Comparing Transfer and Meta Learning Approaches on a Unified Few-Shot
Classification Benchmark
- URL: http://arxiv.org/abs/2104.02638v1
- Date: Tue, 6 Apr 2021 16:17:51 GMT
- Title: Comparing Transfer and Meta Learning Approaches on a Unified Few-Shot
Classification Benchmark
- Authors: Vincent Dumoulin, Neil Houlsby, Utku Evci, Xiaohua Zhai, Ross
Goroshin, Sylvain Gelly, Hugo Larochelle
- Abstract summary: Cross-family study of the best transfer and meta learners on a large-scale meta-learning benchmark and a transfer learning benchmark.
We find that, on average, large-scale transfer methods (Big Transfer, BiT) outperform competing approaches on MD, even when trained only on ImageNet.
We reveal a number of discrepancies in evaluation norms and study some of these in light of the performance gap.

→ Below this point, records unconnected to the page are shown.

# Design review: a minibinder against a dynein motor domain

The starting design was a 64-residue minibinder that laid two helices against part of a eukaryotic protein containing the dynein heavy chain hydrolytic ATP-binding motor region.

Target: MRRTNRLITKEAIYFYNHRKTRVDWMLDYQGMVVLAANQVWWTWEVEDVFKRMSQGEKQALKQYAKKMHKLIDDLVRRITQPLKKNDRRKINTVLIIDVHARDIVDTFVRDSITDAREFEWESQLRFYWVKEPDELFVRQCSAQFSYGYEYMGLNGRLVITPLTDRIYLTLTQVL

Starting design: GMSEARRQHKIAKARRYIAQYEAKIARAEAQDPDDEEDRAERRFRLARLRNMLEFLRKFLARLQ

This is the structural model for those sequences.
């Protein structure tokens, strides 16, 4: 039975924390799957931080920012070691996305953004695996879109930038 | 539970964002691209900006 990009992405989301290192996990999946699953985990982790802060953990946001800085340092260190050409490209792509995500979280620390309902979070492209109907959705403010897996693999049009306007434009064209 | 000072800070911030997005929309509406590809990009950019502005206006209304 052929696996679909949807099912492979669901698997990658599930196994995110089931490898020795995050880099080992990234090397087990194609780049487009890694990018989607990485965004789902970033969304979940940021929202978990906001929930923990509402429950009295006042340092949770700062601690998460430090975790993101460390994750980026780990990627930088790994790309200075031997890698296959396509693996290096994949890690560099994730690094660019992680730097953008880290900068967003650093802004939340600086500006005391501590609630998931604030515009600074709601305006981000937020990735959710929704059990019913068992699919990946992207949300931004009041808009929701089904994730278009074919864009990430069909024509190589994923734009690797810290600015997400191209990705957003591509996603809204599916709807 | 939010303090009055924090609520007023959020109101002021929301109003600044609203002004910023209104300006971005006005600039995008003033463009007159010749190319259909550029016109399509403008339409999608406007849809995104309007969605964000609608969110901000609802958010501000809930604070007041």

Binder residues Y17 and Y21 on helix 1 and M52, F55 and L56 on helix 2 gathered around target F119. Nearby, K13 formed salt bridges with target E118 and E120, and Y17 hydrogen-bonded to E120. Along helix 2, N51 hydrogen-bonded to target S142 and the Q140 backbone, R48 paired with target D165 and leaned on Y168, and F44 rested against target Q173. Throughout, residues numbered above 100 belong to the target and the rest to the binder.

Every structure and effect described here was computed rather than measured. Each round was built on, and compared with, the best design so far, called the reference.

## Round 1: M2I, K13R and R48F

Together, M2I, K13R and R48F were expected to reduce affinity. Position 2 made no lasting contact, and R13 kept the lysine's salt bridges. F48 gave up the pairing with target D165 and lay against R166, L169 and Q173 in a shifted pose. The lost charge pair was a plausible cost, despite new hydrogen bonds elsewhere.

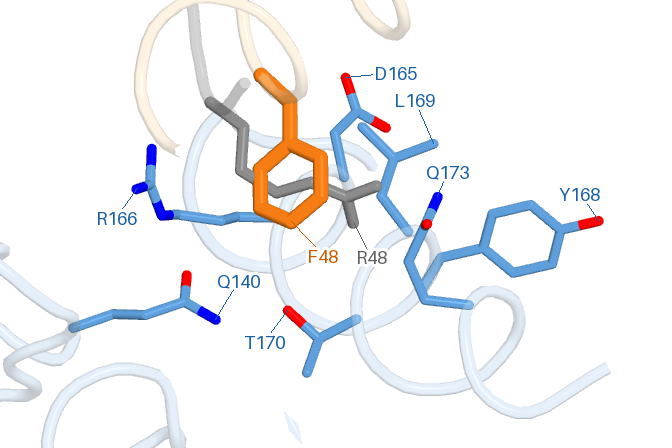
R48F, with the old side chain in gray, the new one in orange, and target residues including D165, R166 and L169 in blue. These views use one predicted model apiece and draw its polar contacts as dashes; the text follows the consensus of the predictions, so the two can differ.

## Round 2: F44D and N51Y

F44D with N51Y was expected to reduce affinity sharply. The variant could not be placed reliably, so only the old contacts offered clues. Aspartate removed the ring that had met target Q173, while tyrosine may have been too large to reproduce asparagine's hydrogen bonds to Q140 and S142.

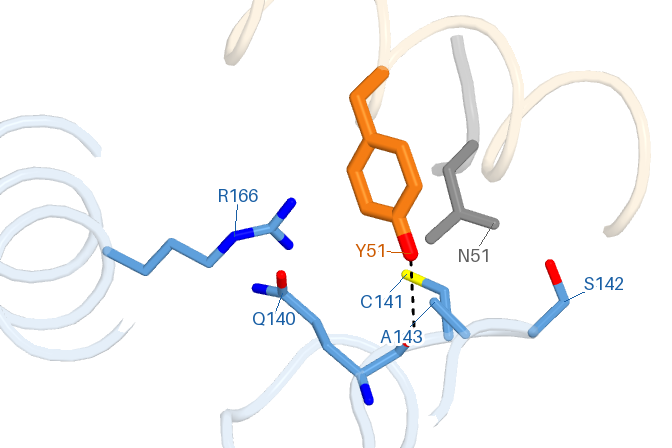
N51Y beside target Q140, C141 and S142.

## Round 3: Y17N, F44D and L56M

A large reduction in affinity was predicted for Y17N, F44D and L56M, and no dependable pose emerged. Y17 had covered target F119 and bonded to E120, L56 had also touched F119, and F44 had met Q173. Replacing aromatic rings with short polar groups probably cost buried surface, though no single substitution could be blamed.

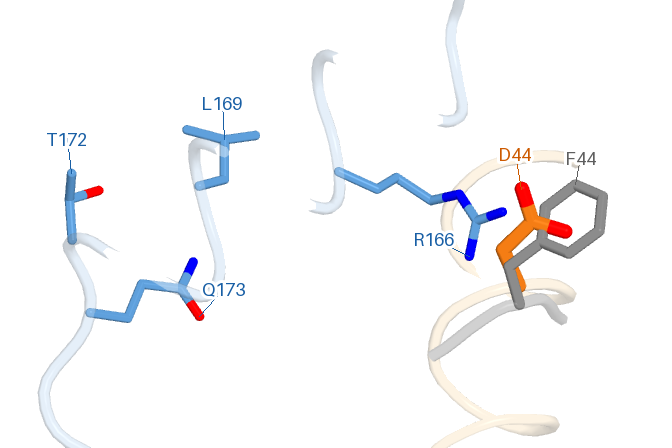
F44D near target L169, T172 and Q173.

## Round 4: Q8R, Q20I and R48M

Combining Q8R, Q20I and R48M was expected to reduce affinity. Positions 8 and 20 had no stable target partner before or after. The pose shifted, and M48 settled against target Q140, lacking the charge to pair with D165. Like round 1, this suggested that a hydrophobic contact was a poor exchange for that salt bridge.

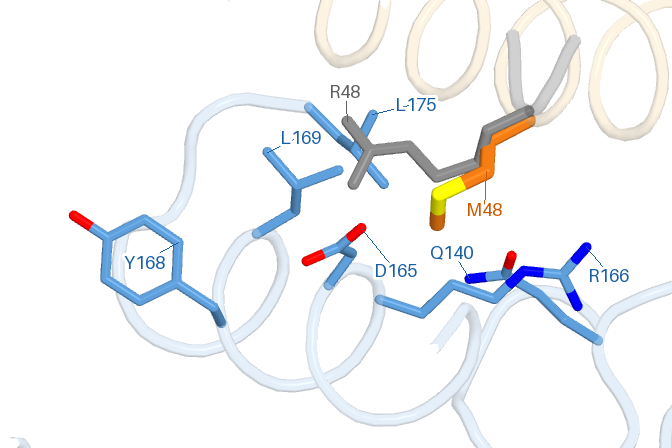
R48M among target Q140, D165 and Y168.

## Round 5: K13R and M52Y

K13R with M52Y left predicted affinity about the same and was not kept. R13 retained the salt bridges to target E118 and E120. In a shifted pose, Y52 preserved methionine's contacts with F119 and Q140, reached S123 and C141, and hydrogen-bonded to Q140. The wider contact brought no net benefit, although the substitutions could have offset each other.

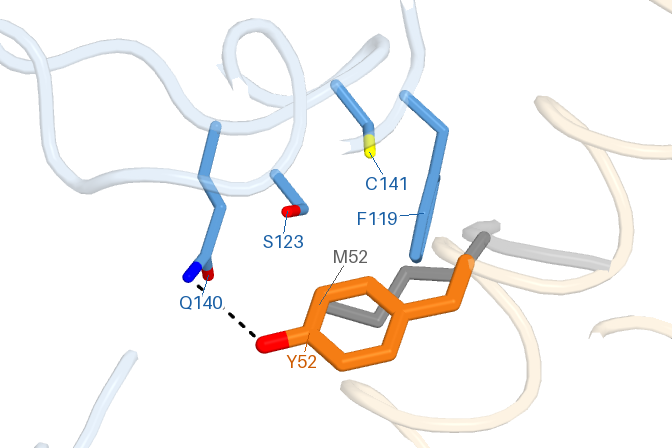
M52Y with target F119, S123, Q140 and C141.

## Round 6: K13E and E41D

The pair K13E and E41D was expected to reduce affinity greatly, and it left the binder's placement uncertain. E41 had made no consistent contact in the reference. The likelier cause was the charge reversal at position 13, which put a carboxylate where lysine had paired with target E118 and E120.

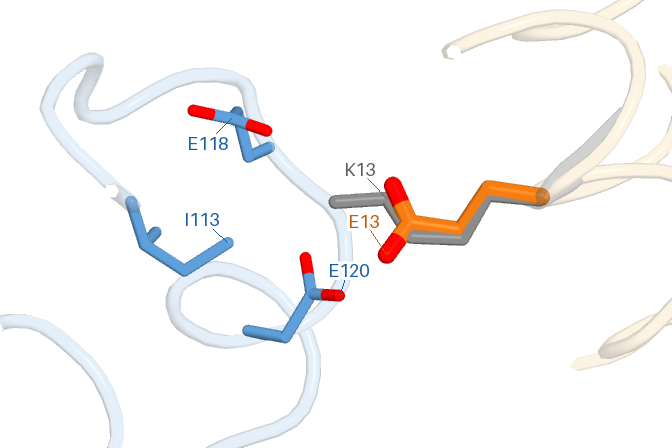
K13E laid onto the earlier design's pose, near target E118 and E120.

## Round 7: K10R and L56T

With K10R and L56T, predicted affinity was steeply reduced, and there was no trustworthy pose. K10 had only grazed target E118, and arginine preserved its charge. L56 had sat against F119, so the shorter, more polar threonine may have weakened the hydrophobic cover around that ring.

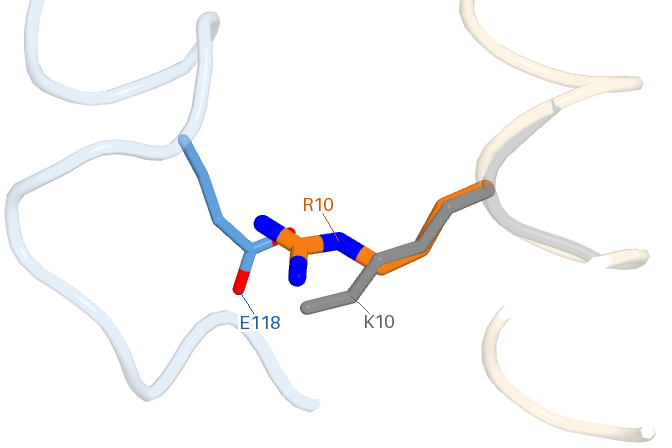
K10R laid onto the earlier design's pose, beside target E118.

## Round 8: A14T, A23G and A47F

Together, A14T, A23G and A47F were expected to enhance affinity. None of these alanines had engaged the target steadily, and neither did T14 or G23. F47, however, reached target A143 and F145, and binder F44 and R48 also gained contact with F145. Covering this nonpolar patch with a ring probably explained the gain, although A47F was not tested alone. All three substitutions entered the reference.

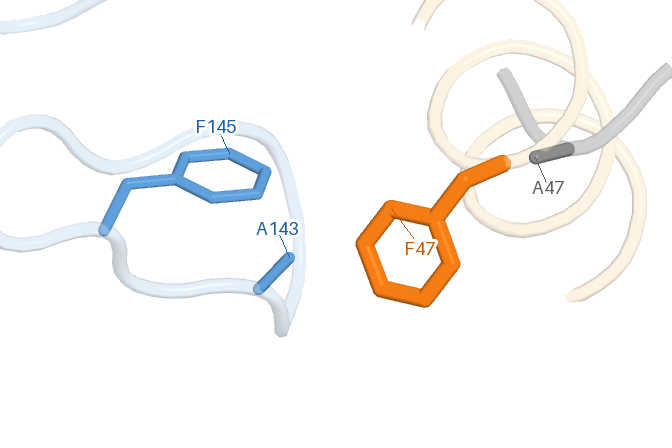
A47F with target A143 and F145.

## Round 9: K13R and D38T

- Score: 44.530605715850506
- License: http://arxiv.org/licenses/nonexclusive-distrib/1.0/
- Abstract: Meta and transfer learning are two successful families of approaches to
few-shot learning. Despite highly related goals, state-of-the-art advances in
each family are measured largely in isolation of each other. As a result of
diverging evaluation norms, a direct or thorough comparison of different
approaches is challenging. To bridge this gap, we perform a cross-family study
of the best transfer and meta learners on both a large-scale meta-learning
benchmark (Meta-Dataset, MD), and a transfer learning benchmark (Visual Task
Adaptation Benchmark, VTAB). We find that, on average, large-scale transfer
methods (Big Transfer, BiT) outperform competing approaches on MD, even when
trained only on ImageNet. In contrast, meta-learning approaches struggle to
compete on VTAB when trained and validated on MD. However, BiT is not without
limitations, and pushing for scale does not improve performance on highly
out-of-distribution MD tasks. In performing this study, we reveal a number of
discrepancies in evaluation norms and study some of these in light of the
performance gap. We hope that this work facilitates sharing of insights from
each community, and accelerates progress on few-shot learning.